%%

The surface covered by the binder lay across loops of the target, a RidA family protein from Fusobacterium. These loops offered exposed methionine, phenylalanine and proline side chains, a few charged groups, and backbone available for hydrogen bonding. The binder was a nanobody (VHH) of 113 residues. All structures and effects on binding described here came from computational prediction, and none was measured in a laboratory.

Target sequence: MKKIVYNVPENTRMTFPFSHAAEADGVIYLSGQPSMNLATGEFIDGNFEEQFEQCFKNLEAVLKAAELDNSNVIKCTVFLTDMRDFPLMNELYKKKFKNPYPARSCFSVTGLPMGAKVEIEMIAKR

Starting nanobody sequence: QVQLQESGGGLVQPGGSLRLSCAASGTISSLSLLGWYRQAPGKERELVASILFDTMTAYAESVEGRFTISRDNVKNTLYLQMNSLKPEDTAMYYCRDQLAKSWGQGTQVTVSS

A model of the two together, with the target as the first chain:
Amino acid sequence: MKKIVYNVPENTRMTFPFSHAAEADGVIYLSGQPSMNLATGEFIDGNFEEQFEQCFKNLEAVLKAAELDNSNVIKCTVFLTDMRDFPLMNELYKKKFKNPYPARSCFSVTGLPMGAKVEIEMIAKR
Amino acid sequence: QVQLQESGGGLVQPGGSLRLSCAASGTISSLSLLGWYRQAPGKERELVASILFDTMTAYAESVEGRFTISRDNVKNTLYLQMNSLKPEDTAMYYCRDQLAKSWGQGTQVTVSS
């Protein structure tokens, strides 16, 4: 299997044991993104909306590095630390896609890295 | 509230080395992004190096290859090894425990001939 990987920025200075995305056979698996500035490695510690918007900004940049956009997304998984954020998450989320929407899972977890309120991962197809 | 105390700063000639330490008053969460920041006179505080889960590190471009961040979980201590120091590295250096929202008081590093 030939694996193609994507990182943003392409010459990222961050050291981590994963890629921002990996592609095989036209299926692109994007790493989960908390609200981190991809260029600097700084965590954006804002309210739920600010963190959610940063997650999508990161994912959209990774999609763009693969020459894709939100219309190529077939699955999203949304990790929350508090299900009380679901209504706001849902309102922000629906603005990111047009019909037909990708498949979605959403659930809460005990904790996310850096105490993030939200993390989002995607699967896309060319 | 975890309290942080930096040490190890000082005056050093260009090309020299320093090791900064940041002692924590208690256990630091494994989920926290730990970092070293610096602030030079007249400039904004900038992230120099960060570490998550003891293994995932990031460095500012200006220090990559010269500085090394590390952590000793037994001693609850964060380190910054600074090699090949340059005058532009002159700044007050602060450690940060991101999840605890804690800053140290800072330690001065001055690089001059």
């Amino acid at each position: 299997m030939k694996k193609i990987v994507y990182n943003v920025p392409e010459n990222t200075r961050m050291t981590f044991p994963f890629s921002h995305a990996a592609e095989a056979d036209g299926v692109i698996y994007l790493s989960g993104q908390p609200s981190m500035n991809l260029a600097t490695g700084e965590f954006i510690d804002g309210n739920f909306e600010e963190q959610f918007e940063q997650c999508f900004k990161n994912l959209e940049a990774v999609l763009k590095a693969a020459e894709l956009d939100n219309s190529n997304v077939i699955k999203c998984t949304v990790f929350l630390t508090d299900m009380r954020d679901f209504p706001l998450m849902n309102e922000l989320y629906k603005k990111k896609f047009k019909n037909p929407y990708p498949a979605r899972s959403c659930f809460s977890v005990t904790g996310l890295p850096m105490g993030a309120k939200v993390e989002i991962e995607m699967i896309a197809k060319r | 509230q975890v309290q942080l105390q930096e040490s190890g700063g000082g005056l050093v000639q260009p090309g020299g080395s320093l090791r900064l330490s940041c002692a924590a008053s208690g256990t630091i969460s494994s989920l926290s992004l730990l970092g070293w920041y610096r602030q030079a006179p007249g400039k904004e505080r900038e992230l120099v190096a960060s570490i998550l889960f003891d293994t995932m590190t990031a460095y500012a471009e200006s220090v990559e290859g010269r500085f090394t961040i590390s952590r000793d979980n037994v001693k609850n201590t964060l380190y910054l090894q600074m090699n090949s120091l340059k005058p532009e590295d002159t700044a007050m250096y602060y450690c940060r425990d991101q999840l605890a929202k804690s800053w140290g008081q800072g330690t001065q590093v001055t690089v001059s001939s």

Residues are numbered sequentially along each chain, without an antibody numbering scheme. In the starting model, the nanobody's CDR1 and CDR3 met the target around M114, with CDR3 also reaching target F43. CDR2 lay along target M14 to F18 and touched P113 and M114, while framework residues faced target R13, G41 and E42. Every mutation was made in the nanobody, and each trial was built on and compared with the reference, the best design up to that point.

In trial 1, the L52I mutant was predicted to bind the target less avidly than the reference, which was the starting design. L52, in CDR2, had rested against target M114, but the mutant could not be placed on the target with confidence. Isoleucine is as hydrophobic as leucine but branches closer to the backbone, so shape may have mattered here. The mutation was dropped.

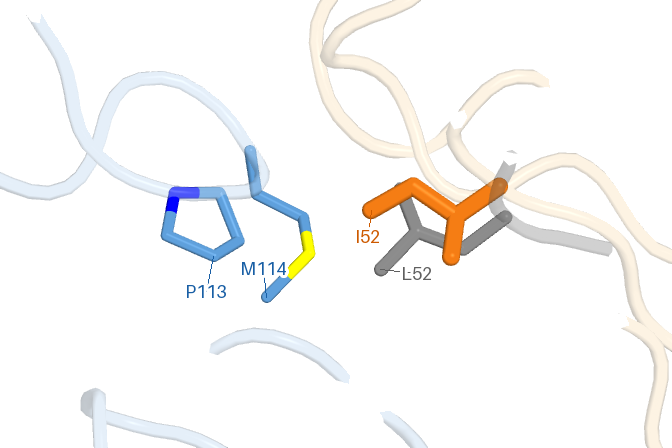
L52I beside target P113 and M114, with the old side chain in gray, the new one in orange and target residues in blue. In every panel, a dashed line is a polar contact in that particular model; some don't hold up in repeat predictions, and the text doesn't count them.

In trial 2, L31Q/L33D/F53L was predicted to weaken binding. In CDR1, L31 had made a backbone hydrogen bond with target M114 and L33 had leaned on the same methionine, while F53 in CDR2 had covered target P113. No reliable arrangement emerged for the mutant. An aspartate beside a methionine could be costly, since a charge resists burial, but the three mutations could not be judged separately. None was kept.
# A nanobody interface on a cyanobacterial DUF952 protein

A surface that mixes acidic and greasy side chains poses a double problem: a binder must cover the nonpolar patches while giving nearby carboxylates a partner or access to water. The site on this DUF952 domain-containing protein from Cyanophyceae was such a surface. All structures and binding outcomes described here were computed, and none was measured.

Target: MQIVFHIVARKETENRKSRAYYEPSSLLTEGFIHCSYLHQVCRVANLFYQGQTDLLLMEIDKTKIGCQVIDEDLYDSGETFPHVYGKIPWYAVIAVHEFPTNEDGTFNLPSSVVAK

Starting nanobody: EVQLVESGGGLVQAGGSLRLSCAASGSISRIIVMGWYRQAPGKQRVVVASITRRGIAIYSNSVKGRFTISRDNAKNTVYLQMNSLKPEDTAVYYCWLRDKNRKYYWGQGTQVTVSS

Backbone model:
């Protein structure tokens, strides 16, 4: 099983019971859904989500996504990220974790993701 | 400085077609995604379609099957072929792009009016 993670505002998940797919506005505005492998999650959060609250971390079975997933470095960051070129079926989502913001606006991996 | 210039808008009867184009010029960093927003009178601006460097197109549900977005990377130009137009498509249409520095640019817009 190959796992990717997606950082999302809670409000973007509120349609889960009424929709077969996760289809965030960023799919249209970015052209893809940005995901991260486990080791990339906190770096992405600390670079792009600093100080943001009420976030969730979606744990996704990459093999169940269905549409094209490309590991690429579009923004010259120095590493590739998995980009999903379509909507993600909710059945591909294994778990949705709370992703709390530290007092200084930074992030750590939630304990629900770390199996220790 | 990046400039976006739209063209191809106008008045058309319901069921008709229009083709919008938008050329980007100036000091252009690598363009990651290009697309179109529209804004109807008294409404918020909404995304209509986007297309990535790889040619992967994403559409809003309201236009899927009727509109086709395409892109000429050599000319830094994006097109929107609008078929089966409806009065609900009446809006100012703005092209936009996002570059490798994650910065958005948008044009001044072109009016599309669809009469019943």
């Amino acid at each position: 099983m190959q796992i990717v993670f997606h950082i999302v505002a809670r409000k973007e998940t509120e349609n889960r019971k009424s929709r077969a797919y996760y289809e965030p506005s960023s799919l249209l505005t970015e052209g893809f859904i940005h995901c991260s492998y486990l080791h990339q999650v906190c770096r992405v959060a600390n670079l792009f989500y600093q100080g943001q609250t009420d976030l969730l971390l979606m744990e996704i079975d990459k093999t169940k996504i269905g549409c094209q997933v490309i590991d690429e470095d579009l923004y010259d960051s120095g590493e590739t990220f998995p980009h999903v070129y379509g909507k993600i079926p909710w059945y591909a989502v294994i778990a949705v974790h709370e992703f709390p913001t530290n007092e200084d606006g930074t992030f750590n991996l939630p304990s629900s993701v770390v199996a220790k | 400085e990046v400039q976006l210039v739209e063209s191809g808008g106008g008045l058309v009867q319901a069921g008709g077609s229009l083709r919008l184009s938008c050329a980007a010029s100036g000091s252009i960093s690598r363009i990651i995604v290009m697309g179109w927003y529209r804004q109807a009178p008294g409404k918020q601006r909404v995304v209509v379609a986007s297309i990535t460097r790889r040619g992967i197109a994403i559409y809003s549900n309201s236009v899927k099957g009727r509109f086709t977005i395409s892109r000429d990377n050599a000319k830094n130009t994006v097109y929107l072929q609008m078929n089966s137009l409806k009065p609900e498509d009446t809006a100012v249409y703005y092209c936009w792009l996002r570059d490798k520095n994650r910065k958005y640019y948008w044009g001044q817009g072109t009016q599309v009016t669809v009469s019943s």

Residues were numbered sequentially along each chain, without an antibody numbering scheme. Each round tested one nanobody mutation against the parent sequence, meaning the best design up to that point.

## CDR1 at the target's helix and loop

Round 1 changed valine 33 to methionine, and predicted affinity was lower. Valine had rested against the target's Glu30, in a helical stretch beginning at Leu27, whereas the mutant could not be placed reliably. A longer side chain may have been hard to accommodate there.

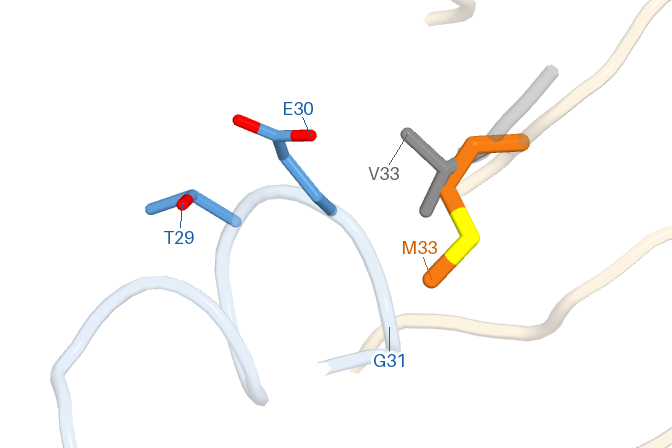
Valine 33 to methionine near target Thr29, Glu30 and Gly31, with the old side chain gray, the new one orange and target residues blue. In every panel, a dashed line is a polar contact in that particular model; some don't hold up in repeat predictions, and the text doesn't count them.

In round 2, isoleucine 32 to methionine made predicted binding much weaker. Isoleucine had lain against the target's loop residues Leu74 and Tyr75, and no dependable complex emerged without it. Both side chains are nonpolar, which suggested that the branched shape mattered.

%%

What is being asked. Quote the data above from the line containing "## CDR1 at the target's helix and loop" to the line containing "Round 1 changed", inclusive, and stop.

Result of this task.
## CDR1 at the target's helix and loop

Round 1 changed valine 33 to methionine, and predicted affinity was lower. Valine had rested against the target's Glu30, in a helical stretch beginning at Leu27, whereas the mutant could not be placed reliably. A longer side chain may have been hard to accommodate there.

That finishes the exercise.